*Your assignment*:
Every line from the one with "16, 4: 059952096909293109806690690059790549709000990246809780" to the one with "All structures and binding outcomes", including those two, is to be copied exactly; all other lines of the entries below are left out.

*Data for this task*:

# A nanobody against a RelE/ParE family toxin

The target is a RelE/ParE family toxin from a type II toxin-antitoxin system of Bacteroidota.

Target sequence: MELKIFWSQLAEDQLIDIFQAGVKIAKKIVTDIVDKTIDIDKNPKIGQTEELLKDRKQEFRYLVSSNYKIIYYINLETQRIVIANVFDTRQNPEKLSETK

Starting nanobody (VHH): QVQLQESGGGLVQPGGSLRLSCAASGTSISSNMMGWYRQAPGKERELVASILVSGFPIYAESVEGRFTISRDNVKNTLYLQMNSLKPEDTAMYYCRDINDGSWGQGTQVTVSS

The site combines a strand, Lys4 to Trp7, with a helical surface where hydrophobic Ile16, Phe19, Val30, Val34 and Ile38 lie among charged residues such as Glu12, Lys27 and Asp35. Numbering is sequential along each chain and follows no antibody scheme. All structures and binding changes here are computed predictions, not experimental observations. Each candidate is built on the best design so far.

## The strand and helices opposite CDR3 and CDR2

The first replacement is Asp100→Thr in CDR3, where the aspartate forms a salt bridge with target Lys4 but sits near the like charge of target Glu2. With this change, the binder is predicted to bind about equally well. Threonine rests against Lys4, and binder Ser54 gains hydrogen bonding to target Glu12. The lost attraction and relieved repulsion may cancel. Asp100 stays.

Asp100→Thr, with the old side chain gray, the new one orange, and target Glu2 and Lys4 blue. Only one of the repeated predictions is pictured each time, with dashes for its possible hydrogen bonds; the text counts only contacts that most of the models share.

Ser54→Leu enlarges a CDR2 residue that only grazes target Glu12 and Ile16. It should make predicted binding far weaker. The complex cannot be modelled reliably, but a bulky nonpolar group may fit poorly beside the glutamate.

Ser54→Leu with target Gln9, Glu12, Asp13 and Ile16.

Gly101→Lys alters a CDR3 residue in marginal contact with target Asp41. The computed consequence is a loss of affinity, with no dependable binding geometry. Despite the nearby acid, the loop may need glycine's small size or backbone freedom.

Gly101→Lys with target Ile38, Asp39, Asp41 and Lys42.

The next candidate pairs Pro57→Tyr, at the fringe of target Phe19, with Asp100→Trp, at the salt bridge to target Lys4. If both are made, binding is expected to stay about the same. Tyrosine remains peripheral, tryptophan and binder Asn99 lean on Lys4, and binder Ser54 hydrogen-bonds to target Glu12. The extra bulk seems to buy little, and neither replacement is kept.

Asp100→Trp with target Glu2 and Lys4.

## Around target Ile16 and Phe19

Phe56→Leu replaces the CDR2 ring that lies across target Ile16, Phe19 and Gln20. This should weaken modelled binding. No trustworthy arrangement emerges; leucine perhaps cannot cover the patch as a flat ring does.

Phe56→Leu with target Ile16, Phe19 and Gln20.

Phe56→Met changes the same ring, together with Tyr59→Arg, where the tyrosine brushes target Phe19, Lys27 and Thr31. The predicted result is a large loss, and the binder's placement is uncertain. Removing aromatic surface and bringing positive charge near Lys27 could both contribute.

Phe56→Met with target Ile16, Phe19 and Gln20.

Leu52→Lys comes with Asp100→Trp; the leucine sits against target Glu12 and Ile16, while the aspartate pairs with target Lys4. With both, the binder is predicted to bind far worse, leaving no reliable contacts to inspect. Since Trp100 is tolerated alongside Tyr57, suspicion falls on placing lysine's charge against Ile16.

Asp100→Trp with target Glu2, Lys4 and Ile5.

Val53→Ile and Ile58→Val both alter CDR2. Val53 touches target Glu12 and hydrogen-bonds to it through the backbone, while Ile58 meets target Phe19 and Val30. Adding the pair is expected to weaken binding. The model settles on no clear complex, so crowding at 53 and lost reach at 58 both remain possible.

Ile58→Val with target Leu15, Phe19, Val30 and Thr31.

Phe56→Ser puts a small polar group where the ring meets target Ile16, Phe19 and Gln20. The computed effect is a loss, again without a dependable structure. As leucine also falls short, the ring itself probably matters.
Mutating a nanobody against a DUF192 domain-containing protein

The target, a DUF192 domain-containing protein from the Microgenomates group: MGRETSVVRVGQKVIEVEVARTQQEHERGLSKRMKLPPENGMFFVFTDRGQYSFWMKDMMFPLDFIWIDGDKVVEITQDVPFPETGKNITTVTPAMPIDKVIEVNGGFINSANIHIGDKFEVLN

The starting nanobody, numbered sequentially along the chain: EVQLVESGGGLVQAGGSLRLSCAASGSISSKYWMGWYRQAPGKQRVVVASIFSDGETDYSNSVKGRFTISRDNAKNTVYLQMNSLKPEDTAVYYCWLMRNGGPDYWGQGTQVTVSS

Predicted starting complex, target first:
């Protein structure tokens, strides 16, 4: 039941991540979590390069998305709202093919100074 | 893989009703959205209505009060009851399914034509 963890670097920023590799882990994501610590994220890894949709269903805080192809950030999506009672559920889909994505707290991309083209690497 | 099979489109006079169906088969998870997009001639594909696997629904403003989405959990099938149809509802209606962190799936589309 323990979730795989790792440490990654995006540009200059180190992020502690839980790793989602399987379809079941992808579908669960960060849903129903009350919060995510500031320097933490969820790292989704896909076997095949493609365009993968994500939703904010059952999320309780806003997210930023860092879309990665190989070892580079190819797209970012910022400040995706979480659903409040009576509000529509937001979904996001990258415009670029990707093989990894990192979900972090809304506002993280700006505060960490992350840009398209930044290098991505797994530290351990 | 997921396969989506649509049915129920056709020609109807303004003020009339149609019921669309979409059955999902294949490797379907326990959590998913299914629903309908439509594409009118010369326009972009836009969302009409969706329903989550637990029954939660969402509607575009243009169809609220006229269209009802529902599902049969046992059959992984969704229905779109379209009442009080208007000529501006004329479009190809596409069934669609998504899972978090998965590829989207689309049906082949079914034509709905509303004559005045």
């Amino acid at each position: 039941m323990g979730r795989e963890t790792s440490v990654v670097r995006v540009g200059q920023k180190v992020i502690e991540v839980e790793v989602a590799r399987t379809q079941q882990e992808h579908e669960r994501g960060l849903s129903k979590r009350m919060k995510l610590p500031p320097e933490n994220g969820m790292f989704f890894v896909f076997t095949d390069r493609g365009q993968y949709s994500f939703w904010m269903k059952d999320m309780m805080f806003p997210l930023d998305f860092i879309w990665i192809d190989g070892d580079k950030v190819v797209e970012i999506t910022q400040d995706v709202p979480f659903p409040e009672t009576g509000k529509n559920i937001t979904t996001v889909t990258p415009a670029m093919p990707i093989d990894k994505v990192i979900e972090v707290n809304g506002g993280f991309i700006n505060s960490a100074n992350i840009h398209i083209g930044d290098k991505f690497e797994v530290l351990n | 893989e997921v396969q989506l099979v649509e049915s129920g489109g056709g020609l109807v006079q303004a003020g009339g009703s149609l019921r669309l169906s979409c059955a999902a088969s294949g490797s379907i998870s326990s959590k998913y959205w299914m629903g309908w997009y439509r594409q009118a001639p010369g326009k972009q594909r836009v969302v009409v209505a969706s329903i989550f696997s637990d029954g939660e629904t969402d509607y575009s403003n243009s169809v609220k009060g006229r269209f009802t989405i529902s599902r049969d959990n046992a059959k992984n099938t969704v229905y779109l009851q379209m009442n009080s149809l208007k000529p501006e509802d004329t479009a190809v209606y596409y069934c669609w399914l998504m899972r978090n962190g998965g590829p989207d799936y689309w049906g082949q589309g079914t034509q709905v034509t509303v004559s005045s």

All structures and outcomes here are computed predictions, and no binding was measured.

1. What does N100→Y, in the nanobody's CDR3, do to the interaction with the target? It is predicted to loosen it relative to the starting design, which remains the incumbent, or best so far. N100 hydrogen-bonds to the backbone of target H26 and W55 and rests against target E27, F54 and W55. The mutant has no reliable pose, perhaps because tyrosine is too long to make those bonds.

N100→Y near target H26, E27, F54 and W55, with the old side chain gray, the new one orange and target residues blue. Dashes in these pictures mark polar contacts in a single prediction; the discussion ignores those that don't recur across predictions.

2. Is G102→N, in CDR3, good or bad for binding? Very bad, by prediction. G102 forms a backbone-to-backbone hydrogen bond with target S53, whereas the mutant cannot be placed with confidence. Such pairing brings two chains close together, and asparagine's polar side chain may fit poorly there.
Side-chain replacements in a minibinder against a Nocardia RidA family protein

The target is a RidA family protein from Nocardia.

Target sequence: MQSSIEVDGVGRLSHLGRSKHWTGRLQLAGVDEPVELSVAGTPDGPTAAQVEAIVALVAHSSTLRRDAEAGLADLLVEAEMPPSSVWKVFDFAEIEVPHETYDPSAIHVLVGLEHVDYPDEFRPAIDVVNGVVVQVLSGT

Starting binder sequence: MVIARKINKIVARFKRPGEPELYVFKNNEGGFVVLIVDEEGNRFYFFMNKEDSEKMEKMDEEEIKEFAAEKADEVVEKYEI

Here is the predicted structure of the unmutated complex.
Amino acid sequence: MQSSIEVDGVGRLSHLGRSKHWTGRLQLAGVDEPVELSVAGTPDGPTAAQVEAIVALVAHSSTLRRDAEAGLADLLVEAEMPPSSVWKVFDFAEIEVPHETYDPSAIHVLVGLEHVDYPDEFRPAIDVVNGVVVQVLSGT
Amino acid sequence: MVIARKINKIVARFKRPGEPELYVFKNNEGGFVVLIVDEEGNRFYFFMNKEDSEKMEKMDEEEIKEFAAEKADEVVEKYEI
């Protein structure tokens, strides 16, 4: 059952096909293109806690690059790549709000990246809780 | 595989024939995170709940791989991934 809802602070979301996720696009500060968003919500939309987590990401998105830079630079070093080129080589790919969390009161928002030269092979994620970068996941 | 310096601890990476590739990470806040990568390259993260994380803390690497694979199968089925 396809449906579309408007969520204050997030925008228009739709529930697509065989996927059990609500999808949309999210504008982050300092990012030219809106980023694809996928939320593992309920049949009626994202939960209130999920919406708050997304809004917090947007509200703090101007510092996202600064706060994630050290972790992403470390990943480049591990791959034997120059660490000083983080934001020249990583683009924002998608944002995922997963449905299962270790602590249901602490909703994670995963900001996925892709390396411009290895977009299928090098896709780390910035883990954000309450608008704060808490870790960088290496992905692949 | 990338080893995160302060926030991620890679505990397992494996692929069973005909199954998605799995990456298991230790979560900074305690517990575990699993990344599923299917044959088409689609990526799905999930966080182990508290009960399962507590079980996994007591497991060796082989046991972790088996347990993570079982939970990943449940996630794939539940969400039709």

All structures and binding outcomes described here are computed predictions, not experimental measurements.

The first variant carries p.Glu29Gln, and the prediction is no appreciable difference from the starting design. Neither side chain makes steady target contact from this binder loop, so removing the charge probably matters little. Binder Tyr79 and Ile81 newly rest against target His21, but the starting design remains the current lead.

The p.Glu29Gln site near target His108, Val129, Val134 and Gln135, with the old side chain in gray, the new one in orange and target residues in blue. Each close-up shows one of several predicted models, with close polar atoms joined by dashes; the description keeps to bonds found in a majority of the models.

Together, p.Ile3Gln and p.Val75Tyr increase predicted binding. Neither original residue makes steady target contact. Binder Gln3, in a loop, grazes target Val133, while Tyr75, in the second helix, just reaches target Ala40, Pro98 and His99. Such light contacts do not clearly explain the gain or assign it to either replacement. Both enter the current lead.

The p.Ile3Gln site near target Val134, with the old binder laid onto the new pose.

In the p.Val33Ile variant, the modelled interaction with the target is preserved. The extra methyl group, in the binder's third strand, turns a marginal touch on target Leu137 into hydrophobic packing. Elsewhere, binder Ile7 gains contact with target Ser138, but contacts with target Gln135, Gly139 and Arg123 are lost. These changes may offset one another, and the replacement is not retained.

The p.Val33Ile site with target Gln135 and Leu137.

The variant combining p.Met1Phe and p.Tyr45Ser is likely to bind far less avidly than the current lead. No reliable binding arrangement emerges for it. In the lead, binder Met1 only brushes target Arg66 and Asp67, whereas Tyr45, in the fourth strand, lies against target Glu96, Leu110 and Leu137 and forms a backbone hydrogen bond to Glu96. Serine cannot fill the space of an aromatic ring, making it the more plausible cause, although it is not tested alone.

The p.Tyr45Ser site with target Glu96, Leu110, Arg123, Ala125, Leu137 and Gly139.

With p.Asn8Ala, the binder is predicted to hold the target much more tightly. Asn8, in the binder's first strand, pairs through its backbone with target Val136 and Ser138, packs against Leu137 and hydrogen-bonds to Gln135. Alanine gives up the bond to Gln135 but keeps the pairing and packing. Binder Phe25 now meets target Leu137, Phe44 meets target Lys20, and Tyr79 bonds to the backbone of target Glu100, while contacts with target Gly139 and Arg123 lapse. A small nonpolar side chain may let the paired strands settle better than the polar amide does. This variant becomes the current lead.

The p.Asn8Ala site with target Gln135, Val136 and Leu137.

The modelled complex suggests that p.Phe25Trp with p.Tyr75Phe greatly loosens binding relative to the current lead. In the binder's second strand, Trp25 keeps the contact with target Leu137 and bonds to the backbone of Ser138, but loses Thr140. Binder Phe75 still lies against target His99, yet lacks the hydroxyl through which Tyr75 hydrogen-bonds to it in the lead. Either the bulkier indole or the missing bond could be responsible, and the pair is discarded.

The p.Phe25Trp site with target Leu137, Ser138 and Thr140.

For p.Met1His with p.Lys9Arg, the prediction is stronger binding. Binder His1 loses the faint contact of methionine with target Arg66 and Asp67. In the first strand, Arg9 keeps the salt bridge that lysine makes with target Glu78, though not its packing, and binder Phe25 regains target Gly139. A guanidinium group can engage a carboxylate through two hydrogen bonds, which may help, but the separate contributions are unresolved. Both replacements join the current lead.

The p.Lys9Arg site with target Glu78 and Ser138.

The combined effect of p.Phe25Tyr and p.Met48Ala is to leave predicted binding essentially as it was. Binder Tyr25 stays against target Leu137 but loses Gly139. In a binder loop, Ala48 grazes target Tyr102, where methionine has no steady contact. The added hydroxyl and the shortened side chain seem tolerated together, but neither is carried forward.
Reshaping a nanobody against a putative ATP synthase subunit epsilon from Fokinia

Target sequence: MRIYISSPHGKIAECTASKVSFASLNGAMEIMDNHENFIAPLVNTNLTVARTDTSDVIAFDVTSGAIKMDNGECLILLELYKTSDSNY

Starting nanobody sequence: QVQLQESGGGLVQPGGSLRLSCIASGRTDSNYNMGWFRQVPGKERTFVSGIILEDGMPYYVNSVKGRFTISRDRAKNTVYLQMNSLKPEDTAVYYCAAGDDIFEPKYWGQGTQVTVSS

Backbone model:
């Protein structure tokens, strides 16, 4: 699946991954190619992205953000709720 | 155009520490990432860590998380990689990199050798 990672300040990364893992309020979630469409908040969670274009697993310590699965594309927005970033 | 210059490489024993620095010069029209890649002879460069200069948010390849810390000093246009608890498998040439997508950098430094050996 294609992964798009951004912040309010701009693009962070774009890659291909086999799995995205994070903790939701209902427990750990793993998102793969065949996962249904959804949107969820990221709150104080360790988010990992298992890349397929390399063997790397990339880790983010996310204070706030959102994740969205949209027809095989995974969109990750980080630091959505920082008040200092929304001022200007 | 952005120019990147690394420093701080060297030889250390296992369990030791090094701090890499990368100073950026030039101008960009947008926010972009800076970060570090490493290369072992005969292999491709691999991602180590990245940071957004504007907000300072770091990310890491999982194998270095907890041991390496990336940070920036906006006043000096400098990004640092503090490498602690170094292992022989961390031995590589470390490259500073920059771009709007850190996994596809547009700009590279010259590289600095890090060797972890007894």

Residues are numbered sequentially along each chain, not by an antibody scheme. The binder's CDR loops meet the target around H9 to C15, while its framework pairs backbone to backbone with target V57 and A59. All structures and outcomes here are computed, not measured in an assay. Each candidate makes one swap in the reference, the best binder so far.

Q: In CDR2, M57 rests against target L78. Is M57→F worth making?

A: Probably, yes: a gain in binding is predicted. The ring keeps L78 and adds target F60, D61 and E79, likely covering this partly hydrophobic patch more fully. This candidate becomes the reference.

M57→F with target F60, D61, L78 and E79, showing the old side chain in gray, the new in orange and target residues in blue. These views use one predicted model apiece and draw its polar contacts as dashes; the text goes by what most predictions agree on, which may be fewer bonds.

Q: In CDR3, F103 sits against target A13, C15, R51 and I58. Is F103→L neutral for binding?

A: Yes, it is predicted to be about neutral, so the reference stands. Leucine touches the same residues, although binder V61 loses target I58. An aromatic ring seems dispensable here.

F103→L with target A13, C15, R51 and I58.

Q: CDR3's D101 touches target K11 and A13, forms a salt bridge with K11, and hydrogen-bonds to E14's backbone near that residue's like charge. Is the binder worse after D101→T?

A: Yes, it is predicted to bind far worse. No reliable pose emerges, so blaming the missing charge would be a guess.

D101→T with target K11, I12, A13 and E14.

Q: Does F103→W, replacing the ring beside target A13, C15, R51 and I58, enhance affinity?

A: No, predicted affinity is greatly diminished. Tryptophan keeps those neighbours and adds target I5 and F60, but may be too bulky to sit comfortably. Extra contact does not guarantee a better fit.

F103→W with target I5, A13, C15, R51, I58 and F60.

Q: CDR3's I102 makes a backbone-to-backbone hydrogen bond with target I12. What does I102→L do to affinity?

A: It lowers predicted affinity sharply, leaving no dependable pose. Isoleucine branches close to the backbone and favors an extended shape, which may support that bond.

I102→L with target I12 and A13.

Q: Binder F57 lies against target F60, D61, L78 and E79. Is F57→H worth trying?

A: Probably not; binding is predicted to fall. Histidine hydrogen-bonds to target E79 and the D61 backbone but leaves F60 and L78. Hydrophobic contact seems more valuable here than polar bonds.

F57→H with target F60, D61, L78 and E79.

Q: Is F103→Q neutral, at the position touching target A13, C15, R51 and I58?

*Task result*:
């Protein structure tokens, strides 16, 4: 059952096909293109806690690059790549709000990246809780 | 595989024939995170709940791989991934 809802602070979301996720696009500060968003919500939309987590990401998105830079630079070093080129080589790919969390009161928002030269092979994620970068996941 | 310096601890990476590739990470806040990568390259993260994380803390690497694979199968089925 396809449906579309408007969520204050997030925008228009739709529930697509065989996927059990609500999808949309999210504008982050300092990012030219809106980023694809996928939320593992309920049949009626994202939960209130999920919406708050997304809004917090947007509200703090101007510092996202600064706060994630050290972790992403470390990943480049591990791959034997120059660490000083983080934001020249990583683009924002998608944002995922997963449905299962270790602590249901602490909703994670995963900001996925892709390396411009290895977009299928090098896709780390910035883990954000309450608008704060808490870790960088290496992905692949 | 990338080893995160302060926030991620890679505990397992494996692929069973005909199954998605799995990456298991230790979560900074305690517990575990699993990344599923299917044959088409689609990526799905999930966080182990508290009960399962507590079980996994007591497991060796082989046991972790088996347990993570079982939970990943449940996630794939539940969400039709």

All structures and binding outcomes described here are computed predictions, not experimental measurements.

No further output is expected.